The question of whether “brain death” was a valid concept moved swiftly to the forefront of medicine, pregnant with possibilities for saving the lives of those needing organ transplants. At that time, organ transplant medicine lacked today’s capability to substantially delay the onset of organ decay in those declared dead by standard means (irreversible cessation of cardio-pulmonary function, or “heart death”). As a consequence, many donated organs were rendered unusable.
But if brain death could be accepted as a biologically legitimate and verifiable condition, the problem of decay could be reduced dramatically, since the donor’s organs would remain in the body where they could be kept healthy by the medically maintained circulation of blood until the very moment of procurement. That could save many lives among potential organ recipients that were being lost because organs became nonviable.

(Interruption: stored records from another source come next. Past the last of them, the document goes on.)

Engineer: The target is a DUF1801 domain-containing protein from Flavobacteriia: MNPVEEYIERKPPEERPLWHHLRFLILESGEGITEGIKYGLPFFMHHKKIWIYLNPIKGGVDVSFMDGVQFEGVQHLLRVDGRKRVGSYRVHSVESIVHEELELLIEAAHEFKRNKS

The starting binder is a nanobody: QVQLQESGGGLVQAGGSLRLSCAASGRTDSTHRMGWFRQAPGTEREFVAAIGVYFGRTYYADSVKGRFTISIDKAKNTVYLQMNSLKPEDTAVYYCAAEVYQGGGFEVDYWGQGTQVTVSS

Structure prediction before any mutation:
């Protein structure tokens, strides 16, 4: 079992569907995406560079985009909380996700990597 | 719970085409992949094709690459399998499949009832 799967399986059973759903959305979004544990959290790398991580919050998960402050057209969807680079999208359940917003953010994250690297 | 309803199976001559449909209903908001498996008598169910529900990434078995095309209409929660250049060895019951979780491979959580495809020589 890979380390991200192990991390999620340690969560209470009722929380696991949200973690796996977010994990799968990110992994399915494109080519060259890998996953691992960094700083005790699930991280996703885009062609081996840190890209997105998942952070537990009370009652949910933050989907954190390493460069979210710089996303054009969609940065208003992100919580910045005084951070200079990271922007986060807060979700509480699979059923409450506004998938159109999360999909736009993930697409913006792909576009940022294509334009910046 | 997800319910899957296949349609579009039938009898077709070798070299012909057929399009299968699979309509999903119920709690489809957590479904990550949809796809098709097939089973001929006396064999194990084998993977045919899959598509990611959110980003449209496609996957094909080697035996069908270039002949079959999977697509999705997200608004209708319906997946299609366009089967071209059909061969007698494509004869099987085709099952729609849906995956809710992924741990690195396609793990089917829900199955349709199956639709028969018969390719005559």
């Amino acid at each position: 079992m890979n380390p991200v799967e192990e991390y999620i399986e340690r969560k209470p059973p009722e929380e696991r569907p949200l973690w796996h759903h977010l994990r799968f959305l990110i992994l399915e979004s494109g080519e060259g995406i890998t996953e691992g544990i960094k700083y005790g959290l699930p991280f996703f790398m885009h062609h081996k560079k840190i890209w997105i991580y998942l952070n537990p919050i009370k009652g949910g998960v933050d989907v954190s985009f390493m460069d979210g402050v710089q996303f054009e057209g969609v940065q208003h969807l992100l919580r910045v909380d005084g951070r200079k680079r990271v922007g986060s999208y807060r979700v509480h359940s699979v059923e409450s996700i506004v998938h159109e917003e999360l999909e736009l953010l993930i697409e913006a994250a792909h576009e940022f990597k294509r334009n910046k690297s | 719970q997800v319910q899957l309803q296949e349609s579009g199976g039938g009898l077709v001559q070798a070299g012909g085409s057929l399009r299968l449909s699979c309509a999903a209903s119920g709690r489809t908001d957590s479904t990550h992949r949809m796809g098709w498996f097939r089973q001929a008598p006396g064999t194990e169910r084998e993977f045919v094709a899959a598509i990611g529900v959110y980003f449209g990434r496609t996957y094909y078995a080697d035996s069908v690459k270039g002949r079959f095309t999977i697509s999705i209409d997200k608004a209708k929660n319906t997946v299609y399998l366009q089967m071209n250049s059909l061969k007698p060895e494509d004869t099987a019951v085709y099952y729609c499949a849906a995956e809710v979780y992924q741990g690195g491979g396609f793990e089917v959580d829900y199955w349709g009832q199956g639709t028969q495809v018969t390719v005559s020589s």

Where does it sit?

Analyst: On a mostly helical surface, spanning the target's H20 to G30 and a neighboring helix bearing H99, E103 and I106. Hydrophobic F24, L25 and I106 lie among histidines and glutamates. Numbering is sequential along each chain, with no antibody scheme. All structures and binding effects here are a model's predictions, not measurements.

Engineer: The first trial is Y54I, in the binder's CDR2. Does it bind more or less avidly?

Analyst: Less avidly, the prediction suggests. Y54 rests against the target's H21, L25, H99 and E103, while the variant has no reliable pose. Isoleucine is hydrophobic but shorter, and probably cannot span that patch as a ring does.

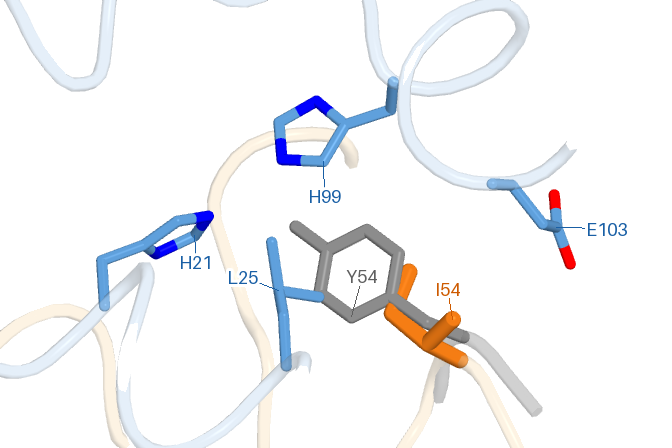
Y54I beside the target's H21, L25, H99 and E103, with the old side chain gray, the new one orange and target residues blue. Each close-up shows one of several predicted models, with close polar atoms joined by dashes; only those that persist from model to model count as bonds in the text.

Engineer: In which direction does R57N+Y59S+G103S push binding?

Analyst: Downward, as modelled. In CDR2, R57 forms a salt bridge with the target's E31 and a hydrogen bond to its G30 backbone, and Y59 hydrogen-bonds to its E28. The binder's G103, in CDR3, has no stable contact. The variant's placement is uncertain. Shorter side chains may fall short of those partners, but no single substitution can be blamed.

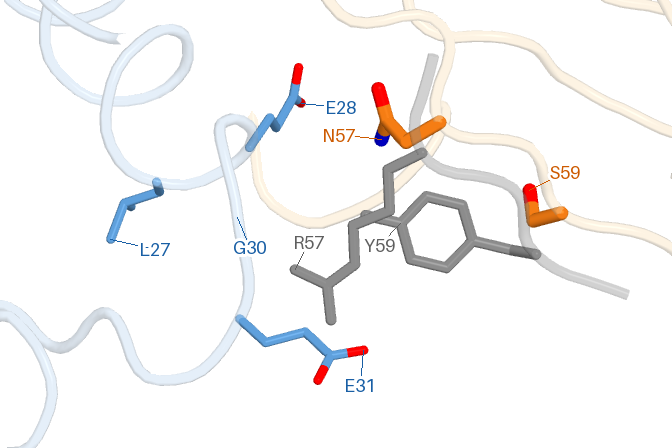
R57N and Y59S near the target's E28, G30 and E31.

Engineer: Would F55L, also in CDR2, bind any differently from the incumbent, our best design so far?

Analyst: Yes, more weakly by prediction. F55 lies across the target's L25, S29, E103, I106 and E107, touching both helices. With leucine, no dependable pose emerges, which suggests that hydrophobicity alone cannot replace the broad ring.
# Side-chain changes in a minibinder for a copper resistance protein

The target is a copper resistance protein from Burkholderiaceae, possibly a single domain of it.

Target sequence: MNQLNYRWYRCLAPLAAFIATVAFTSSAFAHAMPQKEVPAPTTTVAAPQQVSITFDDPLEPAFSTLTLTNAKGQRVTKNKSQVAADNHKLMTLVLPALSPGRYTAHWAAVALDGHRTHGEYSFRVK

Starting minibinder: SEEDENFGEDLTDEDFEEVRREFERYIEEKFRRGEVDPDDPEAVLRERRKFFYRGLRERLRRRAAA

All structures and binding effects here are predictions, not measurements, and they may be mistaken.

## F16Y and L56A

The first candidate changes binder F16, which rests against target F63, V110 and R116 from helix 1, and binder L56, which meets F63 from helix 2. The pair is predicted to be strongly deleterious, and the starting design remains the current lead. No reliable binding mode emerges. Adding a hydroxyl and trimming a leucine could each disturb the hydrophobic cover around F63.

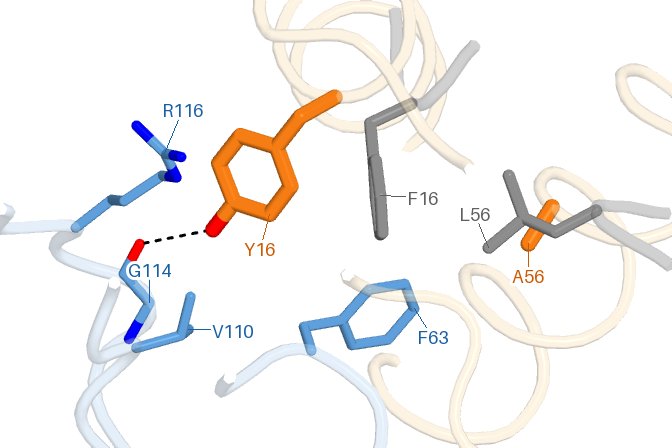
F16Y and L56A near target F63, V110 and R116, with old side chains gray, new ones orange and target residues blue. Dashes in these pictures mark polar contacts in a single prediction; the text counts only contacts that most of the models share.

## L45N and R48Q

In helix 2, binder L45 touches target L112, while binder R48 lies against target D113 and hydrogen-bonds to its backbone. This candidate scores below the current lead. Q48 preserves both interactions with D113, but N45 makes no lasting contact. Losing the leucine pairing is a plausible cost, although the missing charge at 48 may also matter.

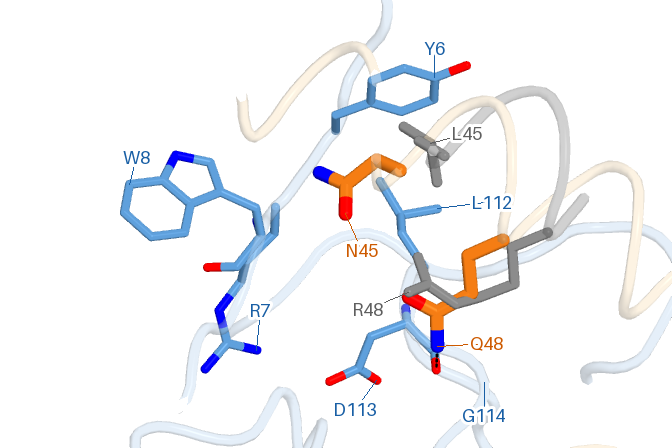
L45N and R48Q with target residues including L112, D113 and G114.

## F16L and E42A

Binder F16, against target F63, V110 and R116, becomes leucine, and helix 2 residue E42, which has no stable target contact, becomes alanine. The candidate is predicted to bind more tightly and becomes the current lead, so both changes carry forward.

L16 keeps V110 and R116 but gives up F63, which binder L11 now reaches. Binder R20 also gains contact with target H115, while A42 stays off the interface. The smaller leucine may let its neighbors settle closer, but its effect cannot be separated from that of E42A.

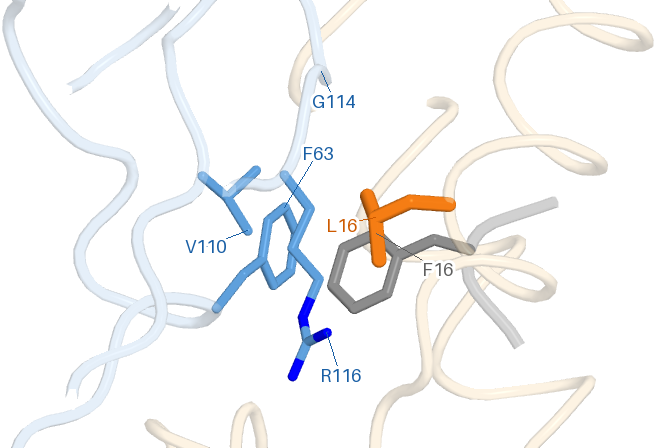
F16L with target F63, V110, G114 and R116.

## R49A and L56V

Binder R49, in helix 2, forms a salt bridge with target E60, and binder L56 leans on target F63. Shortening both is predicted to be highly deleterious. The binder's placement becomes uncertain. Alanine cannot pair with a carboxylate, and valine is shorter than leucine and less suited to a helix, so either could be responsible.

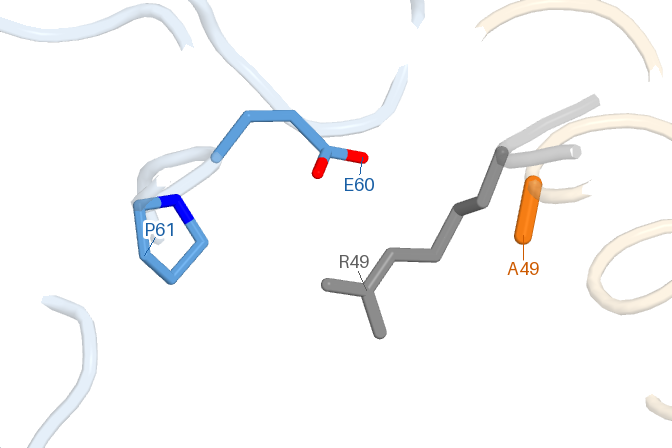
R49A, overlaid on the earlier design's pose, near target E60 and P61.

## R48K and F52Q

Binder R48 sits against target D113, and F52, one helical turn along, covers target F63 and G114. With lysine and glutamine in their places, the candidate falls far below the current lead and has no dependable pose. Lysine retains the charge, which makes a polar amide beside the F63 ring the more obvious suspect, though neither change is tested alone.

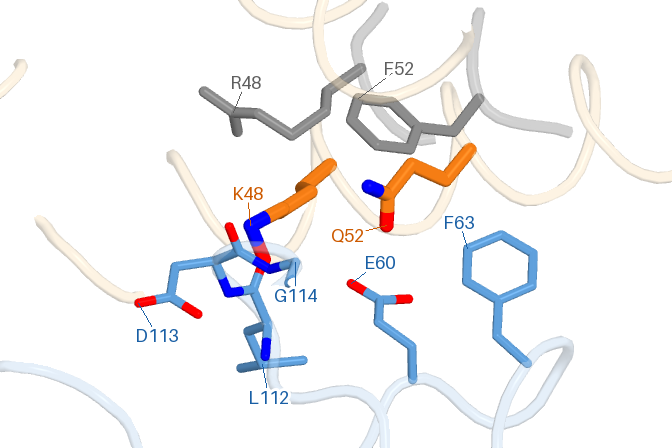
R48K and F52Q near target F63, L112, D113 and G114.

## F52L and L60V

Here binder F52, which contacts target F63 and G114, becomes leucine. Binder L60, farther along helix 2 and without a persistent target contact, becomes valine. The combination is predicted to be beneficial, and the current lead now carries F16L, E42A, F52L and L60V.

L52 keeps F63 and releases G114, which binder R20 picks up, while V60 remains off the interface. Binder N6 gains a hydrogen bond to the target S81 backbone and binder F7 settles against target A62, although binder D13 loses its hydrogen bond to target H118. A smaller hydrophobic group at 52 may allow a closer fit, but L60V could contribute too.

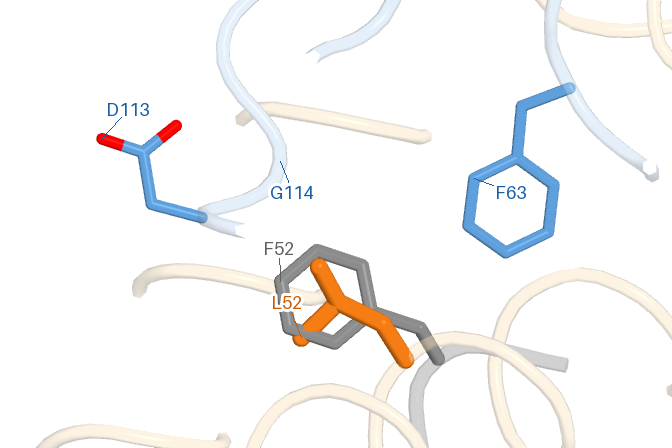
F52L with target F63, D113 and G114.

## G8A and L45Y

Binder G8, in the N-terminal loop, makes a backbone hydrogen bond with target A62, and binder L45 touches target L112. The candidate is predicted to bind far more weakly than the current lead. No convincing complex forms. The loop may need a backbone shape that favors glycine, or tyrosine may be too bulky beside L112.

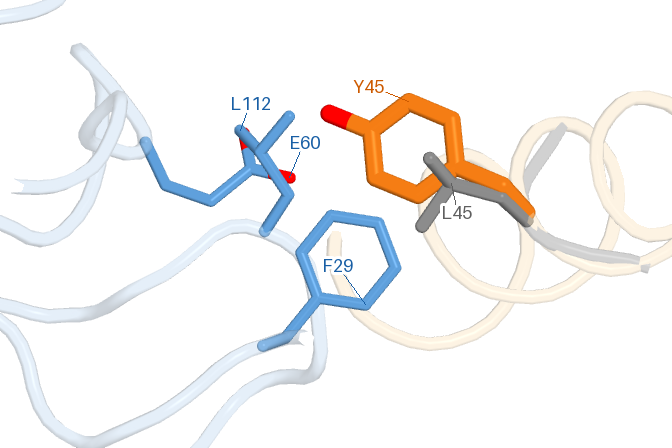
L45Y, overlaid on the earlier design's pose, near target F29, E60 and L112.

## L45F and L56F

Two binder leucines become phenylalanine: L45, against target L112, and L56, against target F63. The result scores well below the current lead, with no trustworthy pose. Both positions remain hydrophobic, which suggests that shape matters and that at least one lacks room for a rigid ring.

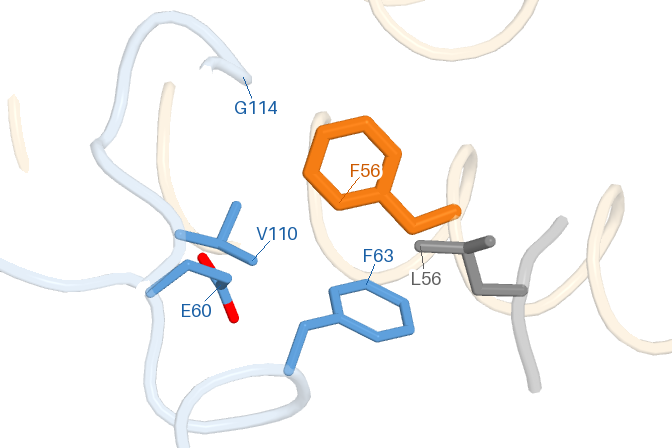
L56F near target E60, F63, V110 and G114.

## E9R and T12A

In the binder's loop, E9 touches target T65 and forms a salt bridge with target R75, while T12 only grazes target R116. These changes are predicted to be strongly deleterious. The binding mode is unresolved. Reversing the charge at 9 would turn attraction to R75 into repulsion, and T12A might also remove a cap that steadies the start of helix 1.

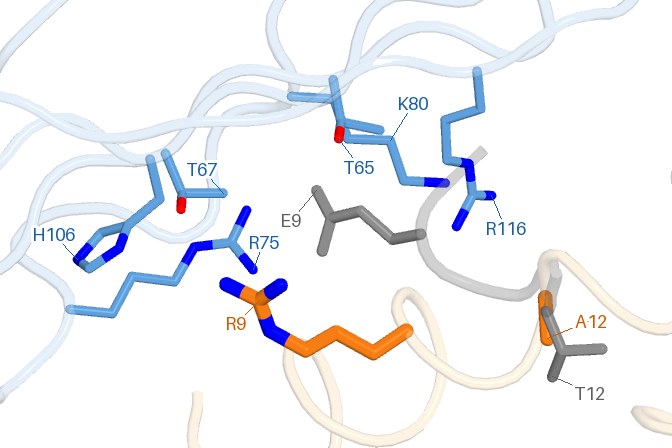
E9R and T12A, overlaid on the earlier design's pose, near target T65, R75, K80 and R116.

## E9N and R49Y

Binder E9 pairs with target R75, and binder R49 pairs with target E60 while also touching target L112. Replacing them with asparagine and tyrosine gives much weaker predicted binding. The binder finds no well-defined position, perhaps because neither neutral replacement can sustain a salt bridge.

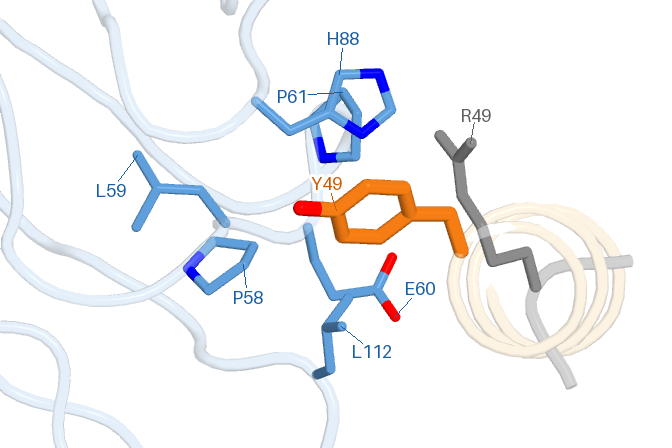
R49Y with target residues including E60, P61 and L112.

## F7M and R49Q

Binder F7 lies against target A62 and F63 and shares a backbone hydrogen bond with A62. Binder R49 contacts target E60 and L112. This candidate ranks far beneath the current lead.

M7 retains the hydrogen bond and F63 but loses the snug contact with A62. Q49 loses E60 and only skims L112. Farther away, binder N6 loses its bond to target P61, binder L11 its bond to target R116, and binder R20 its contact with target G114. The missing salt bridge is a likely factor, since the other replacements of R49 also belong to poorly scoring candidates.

Organ donation was not the only pressing issue for which the concept of brain death potentially provided a solution. These were the years when many doctors were very reluctant to remove life support from living patients. However, there has never been an obligation in medicine to treat dead persons. More pragmatically, if brain death were accepted as legal death, no doctor could face criminal charges for turning off the ventilator of a dead patient—rarely an issue today but a significant fear at the time. Thus, when a committee was convened at Harvard University in 1968 to determine the criteria that could legitimately be used to determine when a human being had died, investigating brain death was high on the agenda.
The Harvard Committee Report concluded that brain death was a physiologically and ethically sound means of determining death, and that objective diagnostic criteria could be developed for establishing when it had occurred. This new method to determine death won quick approval in many segments of society, including among widely respected representatives of religious groups (then a more important societal force in public policy matters than now), as well as by medical and legal professional organizations.
Assent was not, however, unanimous. A minority of commenters worried that brain death was simply a utilitarian expedient to permit the exploitation of profoundly disabled people for their organs. (Some, as we shall see, still think that.) But these voices carried little sway.
In 1970, Kansas became the first state to formally include brain death in its statute defining death; the rest of the nation and then most of the Western world quickly followed suit. Because organs procured from brain-dead donors were much more likely to function properly after transplant, the use of heart-dead donors fell substantially out of favor in transplant medicine until some 20 years later, when it was revived—a matter not without its own controversies, the details of which are beyond our scope here.11
The Uniform Determination of Death Act—which has essentially been adopted in all 50 states—defined brain death as follows:
An individual who has sustained . . . irreversible cessation of all functions of the entire brain, including the brain stem, is dead. A determination of death must be made in accordance with accepted medical standards.12
The American Academy of Neurology similarly defines brain death as “the irreversible loss of the clinical function of the brain.”13
Brain death is sometimes misunderstood as meaning that no living brain cells remain in the brain. That isn’t required for a determination of brain death and, in any event, it also isn’t true when a person is declared dead because his heart has stopped. In fact, studies have shown that brain cells may remain alive for an extended time after heart death, with one study reporting that viable brain cells were obtained during an autopsy conducted eight hours after death.14
Part of the continuing intensity of the brain-death controversy may be due to nomenclature. According to a white paper put out by the President’s Council on Bioethics in 2008, the term “brain-dead” causes much public confusion. First, this term (like heart death) wrongly implies that there is more than one kind of death:
Whatever difficulties there might be in knowing whether death has occurred, it must be kept in mind that there is only one real phenomenon of death. Death is the transition from a living mortal organism to being something that though dead, retains a physical continuity with the once-living organism. (My emphasis.)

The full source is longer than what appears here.